● DATA:

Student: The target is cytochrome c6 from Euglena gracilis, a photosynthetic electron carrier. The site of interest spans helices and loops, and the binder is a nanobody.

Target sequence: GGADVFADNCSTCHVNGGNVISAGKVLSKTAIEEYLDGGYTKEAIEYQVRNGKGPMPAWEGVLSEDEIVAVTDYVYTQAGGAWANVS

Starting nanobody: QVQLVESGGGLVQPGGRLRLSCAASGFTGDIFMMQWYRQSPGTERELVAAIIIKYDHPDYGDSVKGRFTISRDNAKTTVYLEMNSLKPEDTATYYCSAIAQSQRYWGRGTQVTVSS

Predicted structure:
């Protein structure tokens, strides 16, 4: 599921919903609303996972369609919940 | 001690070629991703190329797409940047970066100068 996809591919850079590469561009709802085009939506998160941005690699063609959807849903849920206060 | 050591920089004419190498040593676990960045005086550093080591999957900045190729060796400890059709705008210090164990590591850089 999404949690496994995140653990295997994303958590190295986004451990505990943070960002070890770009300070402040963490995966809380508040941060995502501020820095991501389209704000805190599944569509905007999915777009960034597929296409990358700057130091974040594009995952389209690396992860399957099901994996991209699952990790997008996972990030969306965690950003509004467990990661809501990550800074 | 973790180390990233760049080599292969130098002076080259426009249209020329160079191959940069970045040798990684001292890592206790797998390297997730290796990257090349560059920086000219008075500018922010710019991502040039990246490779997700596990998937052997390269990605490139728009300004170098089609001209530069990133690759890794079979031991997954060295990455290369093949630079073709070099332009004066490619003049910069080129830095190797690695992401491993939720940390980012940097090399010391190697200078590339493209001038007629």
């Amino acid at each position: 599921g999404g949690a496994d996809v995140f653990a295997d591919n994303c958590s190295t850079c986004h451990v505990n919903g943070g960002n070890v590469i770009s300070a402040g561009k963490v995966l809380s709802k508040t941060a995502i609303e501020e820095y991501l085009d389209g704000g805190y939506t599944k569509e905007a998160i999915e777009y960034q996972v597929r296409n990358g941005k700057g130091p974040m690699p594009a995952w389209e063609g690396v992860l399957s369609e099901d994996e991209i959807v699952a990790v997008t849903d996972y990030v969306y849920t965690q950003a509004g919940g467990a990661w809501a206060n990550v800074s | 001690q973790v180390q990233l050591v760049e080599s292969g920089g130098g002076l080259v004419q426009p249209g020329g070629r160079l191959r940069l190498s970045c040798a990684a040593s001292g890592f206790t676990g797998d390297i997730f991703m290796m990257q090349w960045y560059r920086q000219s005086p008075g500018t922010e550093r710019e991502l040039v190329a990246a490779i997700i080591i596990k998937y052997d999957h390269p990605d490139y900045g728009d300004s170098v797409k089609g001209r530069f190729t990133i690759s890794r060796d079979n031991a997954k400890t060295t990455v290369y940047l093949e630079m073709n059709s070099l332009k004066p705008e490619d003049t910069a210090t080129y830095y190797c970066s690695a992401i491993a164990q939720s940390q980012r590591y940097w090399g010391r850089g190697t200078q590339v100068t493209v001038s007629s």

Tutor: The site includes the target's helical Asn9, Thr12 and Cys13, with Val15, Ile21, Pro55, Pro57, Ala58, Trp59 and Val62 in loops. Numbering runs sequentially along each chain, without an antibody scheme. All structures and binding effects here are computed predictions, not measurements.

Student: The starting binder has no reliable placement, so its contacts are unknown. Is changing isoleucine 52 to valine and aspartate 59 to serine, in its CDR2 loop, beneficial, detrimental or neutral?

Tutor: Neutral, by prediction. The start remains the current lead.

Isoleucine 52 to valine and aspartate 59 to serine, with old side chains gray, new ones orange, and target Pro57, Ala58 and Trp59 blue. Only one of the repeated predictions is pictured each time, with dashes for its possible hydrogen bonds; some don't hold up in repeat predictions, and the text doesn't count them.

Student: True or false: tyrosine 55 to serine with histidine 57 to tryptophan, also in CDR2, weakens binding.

● ABOUT THIS EXERCISE: An exact transcription of all the entries is needed.

● EXERCISE OUTPUT:
Student: The target is cytochrome c6 from Euglena gracilis, a photosynthetic electron carrier. The site of interest spans helices and loops, and the binder is a nanobody.

Target sequence: GGADVFADNCSTCHVNGGNVISAGKVLSKTAIEEYLDGGYTKEAIEYQVRNGKGPMPAWEGVLSEDEIVAVTDYVYTQAGGAWANVS

Starting nanobody: QVQLVESGGGLVQPGGRLRLSCAASGFTGDIFMMQWYRQSPGTERELVAAIIIKYDHPDYGDSVKGRFTISRDNAKTTVYLEMNSLKPEDTATYYCSAIAQSQRYWGRGTQVTVSS

Predicted structure:
């Protein structure tokens, strides 16, 4: 599921919903609303996972369609919940 | 001690070629991703190329797409940047970066100068 996809591919850079590469561009709802085009939506998160941005690699063609959807849903849920206060 | 050591920089004419190498040593676990960045005086550093080591999957900045190729060796400890059709705008210090164990590591850089 999404949690496994995140653990295997994303958590190295986004451990505990943070960002070890770009300070402040963490995966809380508040941060995502501020820095991501389209704000805190599944569509905007999915777009960034597929296409990358700057130091974040594009995952389209690396992860399957099901994996991209699952990790997008996972990030969306965690950003509004467990990661809501990550800074 | 973790180390990233760049080599292969130098002076080259426009249209020329160079191959940069970045040798990684001292890592206790797998390297997730290796990257090349560059920086000219008075500018922010710019991502040039990246490779997700596990998937052997390269990605490139728009300004170098089609001209530069990133690759890794079979031991997954060295990455290369093949630079073709070099332009004066490619003049910069080129830095190797690695992401491993939720940390980012940097090399010391190697200078590339493209001038007629």
């Amino acid at each position: 599921g999404g949690a496994d996809v995140f653990a295997d591919n994303c958590s190295t850079c986004h451990v505990n919903g943070g960002n070890v590469i770009s300070a402040g561009k963490v995966l809380s709802k508040t941060a995502i609303e501020e820095y991501l085009d389209g704000g805190y939506t599944k569509e905007a998160i999915e777009y960034q996972v597929r296409n990358g941005k700057g130091p974040m690699p594009a995952w389209e063609g690396v992860l399957s369609e099901d994996e991209i959807v699952a990790v997008t849903d996972y990030v969306y849920t965690q950003a509004g919940g467990a990661w809501a206060n990550v800074s | 001690q973790v180390q990233l050591v760049e080599s292969g920089g130098g002076l080259v004419q426009p249209g020329g070629r160079l191959r940069l190498s970045c040798a990684a040593s001292g890592f206790t676990g797998d390297i997730f991703m290796m990257q090349w960045y560059r920086q000219s005086p008075g500018t922010e550093r710019e991502l040039v190329a990246a490779i997700i080591i596990k998937y052997d999957h390269p990605d490139y900045g728009d300004s170098v797409k089609g001209r530069f190729t990133i690759s890794r060796d079979n031991a997954k400890t060295t990455v290369y940047l093949e630079m073709n059709s070099l332009k004066p705008e490619d003049t910069a210090t080129y830095y190797c970066s690695a992401i491993a164990q939720s940390q980012r590591y940097w090399g010391r850089g190697t200078q590339v100068t493209v001038s007629s």

Tutor: The site includes the target's helical Asn9, Thr12 and Cys13, with Val15, Ile21, Pro55, Pro57, Ala58, Trp59 and Val62 in loops. Numbering runs sequentially along each chain, without an antibody scheme. All structures and binding effects here are computed predictions, not measurements.

Student: The starting binder has no reliable placement, so its contacts are unknown. Is changing isoleucine 52 to valine and aspartate 59 to serine, in its CDR2 loop, beneficial, detrimental or neutral?

Tutor: Neutral, by prediction. The start remains the current lead.

Isoleucine 52 to valine and aspartate 59 to serine, with old side chains gray, new ones orange, and target Pro57, Ala58 and Trp59 blue. Only one of the repeated predictions is pictured each time, with dashes for its possible hydrogen bonds; some don't hold up in repeat predictions, and the text doesn't count them.

Student: True or false: tyrosine 55 to serine with histidine 57 to tryptophan, also in CDR2, weakens binding.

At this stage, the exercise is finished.